孫昊卻是很堅持的道:“這個妹妹,我是真見過的。”

“好了,我曉的。”沈太太笑着,随即對聶蓉蓉和聶二太太道:“這孩子就這樣,別往心裏去。”

聶二太太聽得笑笑,平常商戶裏,就是沒那麽多的男女之防,但像孫昊這樣,上去就是這個妹妹我曾經見過,也有些誇張了。

賓客越來越多,沈太太忙着應酬,說了一會話,後花園的席面也擺開了。衆人跟着沈太太移步過去,聶二太太牽着聶蓉蓉的手,孫昊也混在人群中,像他這樣屬于半大不小,跟着爺們混也可以,一邊走着,一邊跟聶蓉蓉搭着話:“妹妹今年幾歲了,可曾讀書了?”

別說聶蓉蓉,就是聶二太太對于孫昊這樣的,也有點無可奈何。聶蓉蓉只能笑着道:“十歲了,老師正在教四書。”

“我己經念過四書。”孫昊笑着說,又道:“我家是淮陽的,父親與沈爺相熟才過來寄住,我一直在城裏青陽書院念書,夫子也誇我十分用功會讀書。”

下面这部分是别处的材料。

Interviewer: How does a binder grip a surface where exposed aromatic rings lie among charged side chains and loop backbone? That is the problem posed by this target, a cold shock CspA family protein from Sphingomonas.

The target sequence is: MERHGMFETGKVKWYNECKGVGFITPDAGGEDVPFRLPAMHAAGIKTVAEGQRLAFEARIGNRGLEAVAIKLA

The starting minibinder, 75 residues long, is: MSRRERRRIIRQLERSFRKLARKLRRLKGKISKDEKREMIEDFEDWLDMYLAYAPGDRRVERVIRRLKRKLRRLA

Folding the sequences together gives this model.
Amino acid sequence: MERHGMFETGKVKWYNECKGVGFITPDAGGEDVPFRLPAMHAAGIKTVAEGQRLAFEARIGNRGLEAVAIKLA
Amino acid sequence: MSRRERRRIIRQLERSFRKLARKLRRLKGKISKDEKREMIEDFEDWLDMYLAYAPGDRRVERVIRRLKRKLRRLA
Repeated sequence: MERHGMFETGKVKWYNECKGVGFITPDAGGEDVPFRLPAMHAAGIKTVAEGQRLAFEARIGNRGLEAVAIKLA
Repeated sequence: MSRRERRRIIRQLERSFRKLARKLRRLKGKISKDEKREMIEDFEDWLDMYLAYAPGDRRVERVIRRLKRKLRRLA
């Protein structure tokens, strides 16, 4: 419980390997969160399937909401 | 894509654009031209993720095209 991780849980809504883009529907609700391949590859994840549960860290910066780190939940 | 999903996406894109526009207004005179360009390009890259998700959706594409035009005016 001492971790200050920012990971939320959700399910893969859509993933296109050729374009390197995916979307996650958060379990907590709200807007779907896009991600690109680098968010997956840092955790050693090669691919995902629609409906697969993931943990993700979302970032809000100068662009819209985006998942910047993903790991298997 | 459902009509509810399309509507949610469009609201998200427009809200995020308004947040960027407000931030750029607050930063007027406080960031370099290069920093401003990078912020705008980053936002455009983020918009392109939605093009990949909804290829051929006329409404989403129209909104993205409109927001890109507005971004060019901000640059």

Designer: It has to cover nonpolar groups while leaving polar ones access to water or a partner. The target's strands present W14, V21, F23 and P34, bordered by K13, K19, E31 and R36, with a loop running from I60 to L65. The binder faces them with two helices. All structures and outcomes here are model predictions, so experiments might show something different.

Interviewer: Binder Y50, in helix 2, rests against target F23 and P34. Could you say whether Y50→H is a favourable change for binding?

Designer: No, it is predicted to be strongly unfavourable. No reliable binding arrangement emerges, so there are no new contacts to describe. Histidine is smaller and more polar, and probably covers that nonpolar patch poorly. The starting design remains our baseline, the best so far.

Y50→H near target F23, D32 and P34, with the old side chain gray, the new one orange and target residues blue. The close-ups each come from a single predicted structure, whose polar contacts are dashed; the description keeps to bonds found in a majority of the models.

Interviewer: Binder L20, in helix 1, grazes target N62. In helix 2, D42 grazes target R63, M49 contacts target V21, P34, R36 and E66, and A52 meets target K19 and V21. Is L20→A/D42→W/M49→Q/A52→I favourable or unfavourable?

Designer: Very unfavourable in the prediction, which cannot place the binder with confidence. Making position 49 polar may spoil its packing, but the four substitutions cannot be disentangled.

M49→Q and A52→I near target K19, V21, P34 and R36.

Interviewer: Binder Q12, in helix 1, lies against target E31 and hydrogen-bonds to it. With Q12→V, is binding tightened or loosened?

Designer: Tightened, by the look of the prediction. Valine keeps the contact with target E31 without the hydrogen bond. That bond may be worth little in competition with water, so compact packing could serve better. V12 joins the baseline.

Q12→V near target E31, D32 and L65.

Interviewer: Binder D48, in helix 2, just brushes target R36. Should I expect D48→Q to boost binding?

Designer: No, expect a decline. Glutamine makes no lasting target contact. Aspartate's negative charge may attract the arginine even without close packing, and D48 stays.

聶蓉蓉聽得心中無語,外表是十歲小姑娘,內裏己經十六歲了,一個十來歲的毛頭小子如此的示好,總讓她有一種很抽風的感覺,小弟弟,你對我來說太小了。臉上不好表現在出來,只是跟着笑笑。

孫昊繼續道:“妹妹喜歡玩什麽,我送給妹妹。”

聶蓉蓉此時真不知道如何回答了,倒是聶二太太一手牽着女兒,此時笑着接話道:“今才初六,書院總要下了十五才開學,你怎麽過來的這麽早?”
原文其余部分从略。